Format: One JSON object per line:

{"ts":"2026-03-14T19:30:00Z","target":"akio-lab/akio-arr","command":"docker ps","exit_code":0,"duration_ms":150,"source":"rest"}
{"ts":"2026-03-14T19:30:05Z","target":"bad-target","command":"echo hi","source":"mcp","error":"unknown target: bad-target"}

Configuration:

[server]
audit_log_path = "/var/lib/commando/audit.log"  # default: {cache_dir}/audit.log
audit_log_max_bytes = 10485760                   # default: 10MB, rotates to .log.1

View recent commands:

# Inside the gateway container or on the host
tail -f /var/lib/commando/audit.log | jq .

# Search for commands on a specific target
grep '"akio-lab/akio-arr"' /var/lib/commando/audit.log | jq .

Troubleshooting

Check gateway logs:

docker logs commando-gateway
docker logs commando-gateway --tail 50 -f   # follow live

commando list returns empty or no targets:

• Verify gateway.toml has [[targets]] entries and the gateway was restarted after adding them (docker compose restart).
• Check that agents are running on target machines: systemctl status commando-agent.
• Ensure the gateway can reach agents on port 9876 (no firewall blocking).

Authentication errors (401 Unauthorized):

• Confirm COMMANDO_API_KEY matches between your CLI/MCP config and the gateway's .env file.
• The key is case-sensitive — copy-paste rather than retyping.

Agent auth failures ("HMAC verification failed" in gateway logs):

• The PSK (Pre-Shared Key) in gateway.toml must match what the agent has in /etc/commando/agent.toml. Re-run install-agent.sh on the target and update the PSK in gateway.toml.

Gateway refuses to start:

• COMMANDO_API_KEY is required.

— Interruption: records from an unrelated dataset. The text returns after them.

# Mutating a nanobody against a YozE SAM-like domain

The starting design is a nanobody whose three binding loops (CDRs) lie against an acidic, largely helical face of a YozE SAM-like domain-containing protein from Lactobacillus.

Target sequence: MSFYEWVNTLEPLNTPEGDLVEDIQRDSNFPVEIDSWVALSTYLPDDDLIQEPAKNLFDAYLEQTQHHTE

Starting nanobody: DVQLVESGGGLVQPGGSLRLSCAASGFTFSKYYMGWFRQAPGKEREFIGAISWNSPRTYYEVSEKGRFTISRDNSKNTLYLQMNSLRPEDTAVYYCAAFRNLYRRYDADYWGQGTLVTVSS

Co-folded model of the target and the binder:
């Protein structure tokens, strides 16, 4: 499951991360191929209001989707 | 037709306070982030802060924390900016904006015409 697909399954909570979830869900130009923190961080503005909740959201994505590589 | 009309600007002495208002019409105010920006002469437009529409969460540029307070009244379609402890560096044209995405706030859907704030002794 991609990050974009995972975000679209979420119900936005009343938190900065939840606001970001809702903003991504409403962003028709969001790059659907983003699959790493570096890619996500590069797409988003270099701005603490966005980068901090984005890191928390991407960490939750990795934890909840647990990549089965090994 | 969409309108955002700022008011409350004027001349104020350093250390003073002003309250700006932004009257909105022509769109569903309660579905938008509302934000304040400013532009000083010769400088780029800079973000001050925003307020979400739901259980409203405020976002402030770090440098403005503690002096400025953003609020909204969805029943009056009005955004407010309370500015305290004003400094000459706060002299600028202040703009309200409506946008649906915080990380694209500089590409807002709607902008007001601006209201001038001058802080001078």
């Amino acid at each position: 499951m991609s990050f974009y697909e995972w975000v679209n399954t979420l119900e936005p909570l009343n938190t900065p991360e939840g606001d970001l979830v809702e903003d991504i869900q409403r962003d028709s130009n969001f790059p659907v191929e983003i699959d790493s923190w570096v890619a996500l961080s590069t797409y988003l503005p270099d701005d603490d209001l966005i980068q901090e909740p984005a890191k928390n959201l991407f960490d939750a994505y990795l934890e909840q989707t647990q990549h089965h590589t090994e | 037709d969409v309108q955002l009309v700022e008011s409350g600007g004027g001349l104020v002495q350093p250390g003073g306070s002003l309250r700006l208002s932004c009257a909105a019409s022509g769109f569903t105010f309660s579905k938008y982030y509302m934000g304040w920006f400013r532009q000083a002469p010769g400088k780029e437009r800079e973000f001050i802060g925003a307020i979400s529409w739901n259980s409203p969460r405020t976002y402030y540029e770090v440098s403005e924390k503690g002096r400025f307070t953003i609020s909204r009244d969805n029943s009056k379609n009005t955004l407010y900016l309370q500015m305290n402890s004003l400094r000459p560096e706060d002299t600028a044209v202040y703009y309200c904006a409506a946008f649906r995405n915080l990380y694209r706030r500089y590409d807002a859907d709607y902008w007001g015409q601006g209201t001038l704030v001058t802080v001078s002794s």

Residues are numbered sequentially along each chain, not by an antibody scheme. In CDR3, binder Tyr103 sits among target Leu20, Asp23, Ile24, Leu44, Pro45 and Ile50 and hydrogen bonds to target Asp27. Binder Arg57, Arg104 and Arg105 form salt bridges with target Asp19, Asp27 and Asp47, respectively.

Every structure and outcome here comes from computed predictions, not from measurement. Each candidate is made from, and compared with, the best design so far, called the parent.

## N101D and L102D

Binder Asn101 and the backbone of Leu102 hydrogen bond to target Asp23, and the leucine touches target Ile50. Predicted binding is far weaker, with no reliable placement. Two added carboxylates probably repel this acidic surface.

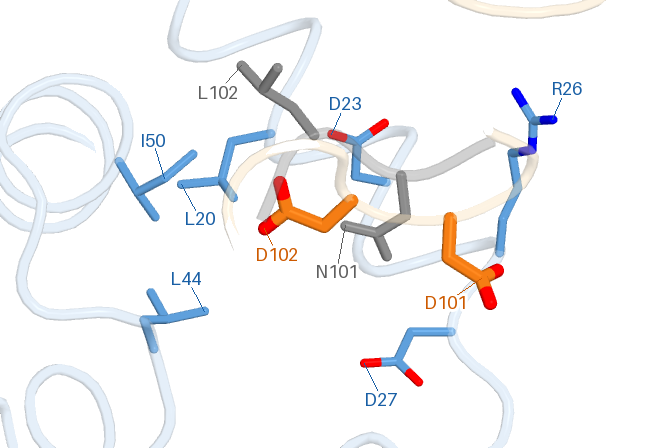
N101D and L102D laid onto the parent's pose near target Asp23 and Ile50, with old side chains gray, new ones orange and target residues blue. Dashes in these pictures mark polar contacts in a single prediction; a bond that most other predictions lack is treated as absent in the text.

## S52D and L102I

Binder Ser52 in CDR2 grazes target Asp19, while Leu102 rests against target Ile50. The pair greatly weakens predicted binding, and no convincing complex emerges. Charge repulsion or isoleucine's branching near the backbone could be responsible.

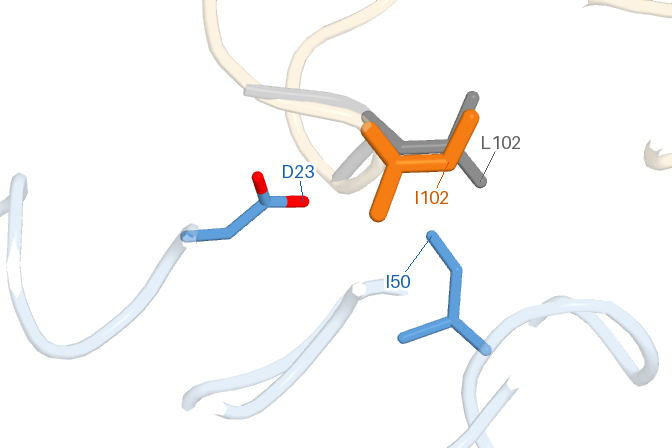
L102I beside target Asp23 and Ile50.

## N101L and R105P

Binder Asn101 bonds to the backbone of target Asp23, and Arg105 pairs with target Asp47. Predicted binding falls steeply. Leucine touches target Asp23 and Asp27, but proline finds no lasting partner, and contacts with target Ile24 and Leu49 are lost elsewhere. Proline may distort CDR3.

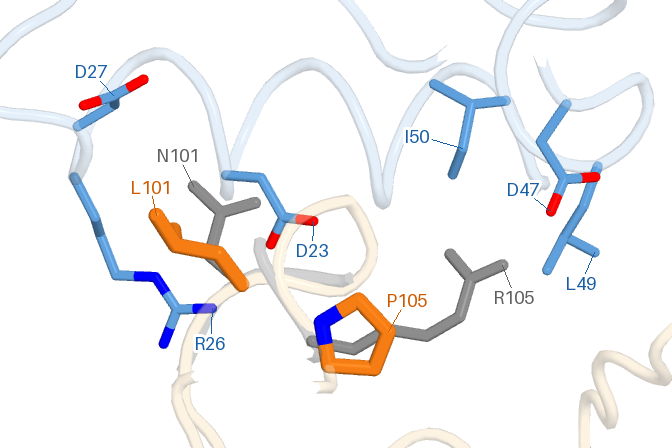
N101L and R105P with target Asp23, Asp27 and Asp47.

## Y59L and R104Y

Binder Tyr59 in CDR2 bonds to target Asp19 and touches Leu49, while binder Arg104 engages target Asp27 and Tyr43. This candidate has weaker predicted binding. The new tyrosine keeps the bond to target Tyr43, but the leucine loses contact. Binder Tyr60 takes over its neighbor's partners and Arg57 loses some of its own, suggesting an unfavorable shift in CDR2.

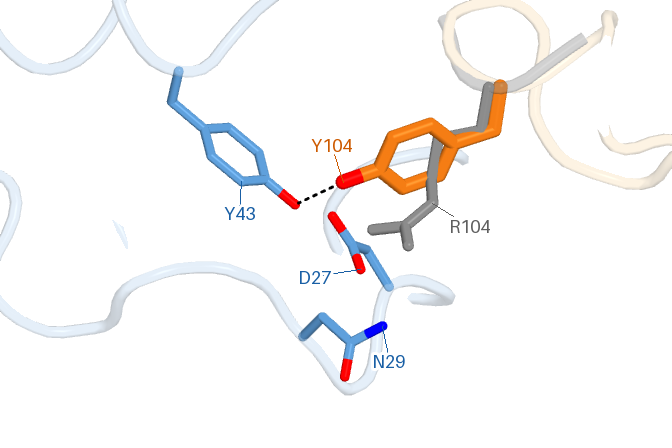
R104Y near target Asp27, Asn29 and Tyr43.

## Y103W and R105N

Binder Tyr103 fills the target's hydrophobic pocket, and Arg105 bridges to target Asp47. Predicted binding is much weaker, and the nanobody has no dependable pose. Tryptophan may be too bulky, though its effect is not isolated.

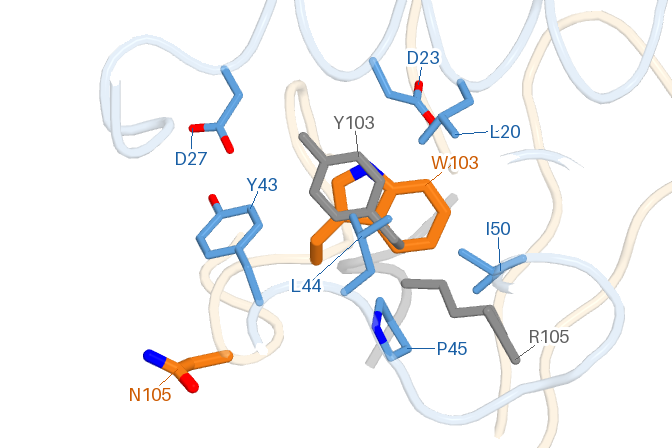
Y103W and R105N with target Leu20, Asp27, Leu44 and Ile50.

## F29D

Check that your .env file exists alongside docker-compose.yml and contains the key.
• Verify gateway.toml syntax: docker logs commando-gateway will show the parse error.

Building from Source

Requires Rust nightly (edition 2024) and the capnproto system package:

Distro	Command
Debian/Ubuntu	sudo apt install capnproto musl-tools
Fedora	sudo dnf install capnproto musl-gcc
Arch	sudo pacman -S capnproto musl
macOS	brew install capnp

cargo +nightly build --release --target x86_64-unknown-linux-musl

Stack

Component	Technology
Language	Rust
Agent RPC	Cap'n Proto (zero-copy serialization)
Gateway HTTP	axum
MCP Transport	Streamable HTTP / stdio
Build target	x86_64-unknown-linux-musl (static, ~3MB)

See docs/design.md for the full design document.